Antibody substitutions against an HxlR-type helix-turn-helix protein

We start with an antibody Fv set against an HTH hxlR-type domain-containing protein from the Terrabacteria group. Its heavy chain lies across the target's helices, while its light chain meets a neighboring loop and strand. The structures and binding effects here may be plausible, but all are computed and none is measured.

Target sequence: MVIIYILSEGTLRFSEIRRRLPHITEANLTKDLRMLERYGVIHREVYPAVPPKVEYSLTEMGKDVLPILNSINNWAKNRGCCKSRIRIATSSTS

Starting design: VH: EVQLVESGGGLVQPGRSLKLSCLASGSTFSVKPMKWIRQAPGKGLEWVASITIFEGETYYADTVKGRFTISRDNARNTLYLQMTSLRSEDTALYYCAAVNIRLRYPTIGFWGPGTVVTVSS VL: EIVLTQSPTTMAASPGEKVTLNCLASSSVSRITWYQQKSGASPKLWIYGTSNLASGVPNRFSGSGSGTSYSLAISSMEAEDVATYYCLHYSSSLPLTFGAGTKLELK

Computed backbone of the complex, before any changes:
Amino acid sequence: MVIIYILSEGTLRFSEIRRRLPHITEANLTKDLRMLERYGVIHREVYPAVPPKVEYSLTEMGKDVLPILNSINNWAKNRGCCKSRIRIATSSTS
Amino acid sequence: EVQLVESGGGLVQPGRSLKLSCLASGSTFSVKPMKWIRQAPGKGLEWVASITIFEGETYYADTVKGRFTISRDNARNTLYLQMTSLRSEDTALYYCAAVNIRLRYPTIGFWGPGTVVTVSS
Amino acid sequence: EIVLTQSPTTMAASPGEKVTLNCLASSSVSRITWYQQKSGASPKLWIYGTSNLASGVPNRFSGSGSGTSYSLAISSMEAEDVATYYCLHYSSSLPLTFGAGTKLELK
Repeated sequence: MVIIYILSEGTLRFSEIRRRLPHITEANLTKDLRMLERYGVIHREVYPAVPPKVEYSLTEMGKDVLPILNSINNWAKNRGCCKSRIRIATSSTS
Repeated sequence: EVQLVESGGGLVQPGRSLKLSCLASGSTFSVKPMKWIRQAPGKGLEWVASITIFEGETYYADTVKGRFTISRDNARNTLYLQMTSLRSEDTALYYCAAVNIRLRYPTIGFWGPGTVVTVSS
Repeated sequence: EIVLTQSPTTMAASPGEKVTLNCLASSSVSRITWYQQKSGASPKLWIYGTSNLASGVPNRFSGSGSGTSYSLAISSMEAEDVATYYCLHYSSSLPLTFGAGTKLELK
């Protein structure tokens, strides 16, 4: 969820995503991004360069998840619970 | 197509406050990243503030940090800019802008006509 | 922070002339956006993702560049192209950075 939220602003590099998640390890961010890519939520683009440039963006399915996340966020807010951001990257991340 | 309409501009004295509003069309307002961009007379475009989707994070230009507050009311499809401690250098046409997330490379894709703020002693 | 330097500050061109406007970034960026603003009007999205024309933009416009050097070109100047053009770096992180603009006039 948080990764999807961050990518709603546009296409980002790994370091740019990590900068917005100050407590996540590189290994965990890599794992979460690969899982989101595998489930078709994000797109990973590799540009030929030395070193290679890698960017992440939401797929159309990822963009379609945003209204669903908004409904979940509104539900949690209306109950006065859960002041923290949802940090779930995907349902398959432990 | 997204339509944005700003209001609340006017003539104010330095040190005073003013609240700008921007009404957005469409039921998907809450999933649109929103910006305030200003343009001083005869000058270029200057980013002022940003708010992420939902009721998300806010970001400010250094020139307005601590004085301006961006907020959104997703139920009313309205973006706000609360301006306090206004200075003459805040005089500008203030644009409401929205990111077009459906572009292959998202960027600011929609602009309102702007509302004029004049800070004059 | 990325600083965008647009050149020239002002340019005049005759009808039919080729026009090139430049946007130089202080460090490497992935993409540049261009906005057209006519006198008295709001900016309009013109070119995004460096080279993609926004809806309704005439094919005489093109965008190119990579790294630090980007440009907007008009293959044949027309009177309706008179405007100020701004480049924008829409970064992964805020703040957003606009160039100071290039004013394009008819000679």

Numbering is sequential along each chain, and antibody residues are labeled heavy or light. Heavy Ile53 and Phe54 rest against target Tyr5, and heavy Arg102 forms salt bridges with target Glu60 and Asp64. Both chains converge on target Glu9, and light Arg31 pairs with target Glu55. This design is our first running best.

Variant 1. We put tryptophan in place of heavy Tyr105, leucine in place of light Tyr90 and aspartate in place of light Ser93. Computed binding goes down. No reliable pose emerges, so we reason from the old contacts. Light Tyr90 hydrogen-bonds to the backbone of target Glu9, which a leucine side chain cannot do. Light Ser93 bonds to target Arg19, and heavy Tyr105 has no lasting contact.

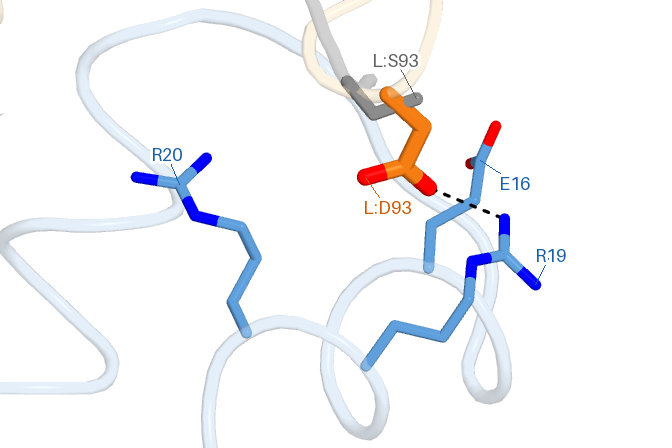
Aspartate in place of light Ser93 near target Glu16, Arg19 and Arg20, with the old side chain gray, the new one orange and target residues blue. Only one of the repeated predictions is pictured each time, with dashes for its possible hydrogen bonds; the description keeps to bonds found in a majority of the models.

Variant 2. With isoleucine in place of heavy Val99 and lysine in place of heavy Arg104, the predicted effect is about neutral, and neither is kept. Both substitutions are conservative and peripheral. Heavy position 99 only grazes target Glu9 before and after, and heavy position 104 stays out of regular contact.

> [WORK INSTRUCTIONS]
Copy the material shown above in full and exactly. Skip the pictures.

> [EXERCISE RESPONSE]
Antibody substitutions against an HxlR-type helix-turn-helix protein

We start with an antibody Fv set against an HTH hxlR-type domain-containing protein from the Terrabacteria group. Its heavy chain lies across the target's helices, while its light chain meets a neighboring loop and strand. The structures and binding effects here may be plausible, but all are computed and none is measured.

Target sequence: MVIIYILSEGTLRFSEIRRRLPHITEANLTKDLRMLERYGVIHREVYPAVPPKVEYSLTEMGKDVLPILNSINNWAKNRGCCKSRIRIATSSTS

Starting design: VH: EVQLVESGGGLVQPGRSLKLSCLASGSTFSVKPMKWIRQAPGKGLEWVASITIFEGETYYADTVKGRFTISRDNARNTLYLQMTSLRSEDTALYYCAAVNIRLRYPTIGFWGPGTVVTVSS VL: EIVLTQSPTTMAASPGEKVTLNCLASSSVSRITWYQQKSGASPKLWIYGTSNLASGVPNRFSGSGSGTSYSLAISSMEAEDVATYYCLHYSSSLPLTFGAGTKLELK

Computed backbone of the complex, before any changes:
Amino acid sequence: MVIIYILSEGTLRFSEIRRRLPHITEANLTKDLRMLERYGVIHREVYPAVPPKVEYSLTEMGKDVLPILNSINNWAKNRGCCKSRIRIATSSTS
Amino acid sequence: EVQLVESGGGLVQPGRSLKLSCLASGSTFSVKPMKWIRQAPGKGLEWVASITIFEGETYYADTVKGRFTISRDNARNTLYLQMTSLRSEDTALYYCAAVNIRLRYPTIGFWGPGTVVTVSS
Amino acid sequence: EIVLTQSPTTMAASPGEKVTLNCLASSSVSRITWYQQKSGASPKLWIYGTSNLASGVPNRFSGSGSGTSYSLAISSMEAEDVATYYCLHYSSSLPLTFGAGTKLELK
Repeated sequence: MVIIYILSEGTLRFSEIRRRLPHITEANLTKDLRMLERYGVIHREVYPAVPPKVEYSLTEMGKDVLPILNSINNWAKNRGCCKSRIRIATSSTS
Repeated sequence: EVQLVESGGGLVQPGRSLKLSCLASGSTFSVKPMKWIRQAPGKGLEWVASITIFEGETYYADTVKGRFTISRDNARNTLYLQMTSLRSEDTALYYCAAVNIRLRYPTIGFWGPGTVVTVSS
Repeated sequence: EIVLTQSPTTMAASPGEKVTLNCLASSSVSRITWYQQKSGASPKLWIYGTSNLASGVPNRFSGSGSGTSYSLAISSMEAEDVATYYCLHYSSSLPLTFGAGTKLELK
């Protein structure tokens, strides 16, 4: 969820995503991004360069998840619970 | 197509406050990243503030940090800019802008006509 | 922070002339956006993702560049192209950075 939220602003590099998640390890961010890519939520683009440039963006399915996340966020807010951001990257991340 | 309409501009004295509003069309307002961009007379475009989707994070230009507050009311499809401690250098046409997330490379894709703020002693 | 330097500050061109406007970034960026603003009007999205024309933009416009050097070109100047053009770096992180603009006039 948080990764999807961050990518709603546009296409980002790994370091740019990590900068917005100050407590996540590189290994965990890599794992979460690969899982989101595998489930078709994000797109990973590799540009030929030395070193290679890698960017992440939401797929159309990822963009379609945003209204669903908004409904979940509104539900949690209306109950006065859960002041923290949802940090779930995907349902398959432990 | 997204339509944005700003209001609340006017003539104010330095040190005073003013609240700008921007009404957005469409039921998907809450999933649109929103910006305030200003343009001083005869000058270029200057980013002022940003708010992420939902009721998300806010970001400010250094020139307005601590004085301006961006907020959104997703139920009313309205973006706000609360301006306090206004200075003459805040005089500008203030644009409401929205990111077009459906572009292959998202960027600011929609602009309102702007509302004029004049800070004059 | 990325600083965008647009050149020239002002340019005049005759009808039919080729026009090139430049946007130089202080460090490497992935993409540049261009906005057209006519006198008295709001900016309009013109070119995004460096080279993609926004809806309704005439094919005489093109965008190119990579790294630090980007440009907007008009293959044949027309009177309706008179405007100020701004480049924008829409970064992964805020703040957003606009160039100071290039004013394009008819000679």

Numbering is sequential along each chain, and antibody residues are labeled heavy or light. Heavy Ile53 and Phe54 rest against target Tyr5, and heavy Arg102 forms salt bridges with target Glu60 and Asp64. Both chains converge on target Glu9, and light Arg31 pairs with target Glu55. This design is our first running best.

Variant 1. We put tryptophan in place of heavy Tyr105, leucine in place of light Tyr90 and aspartate in place of light Ser93. Computed binding goes down. No reliable pose emerges, so we reason from the old contacts. Light Tyr90 hydrogen-bonds to the backbone of target Glu9, which a leucine side chain cannot do. Light Ser93 bonds to target Arg19, and heavy Tyr105 has no lasting contact.

Aspartate in place of light Ser93 near target Glu16, Arg19 and Arg20, with the old side chain gray, the new one orange and target residues blue. Only one of the repeated predictions is pictured each time, with dashes for its possible hydrogen bonds; the description keeps to bonds found in a majority of the models.

Variant 2. With isoleucine in place of heavy Val99 and lysine in place of heavy Arg104, the predicted effect is about neutral, and neither is kept. Both substitutions are conservative and peripheral. Heavy position 99 only grazes target Glu9 before and after, and heavy position 104 stays out of regular contact.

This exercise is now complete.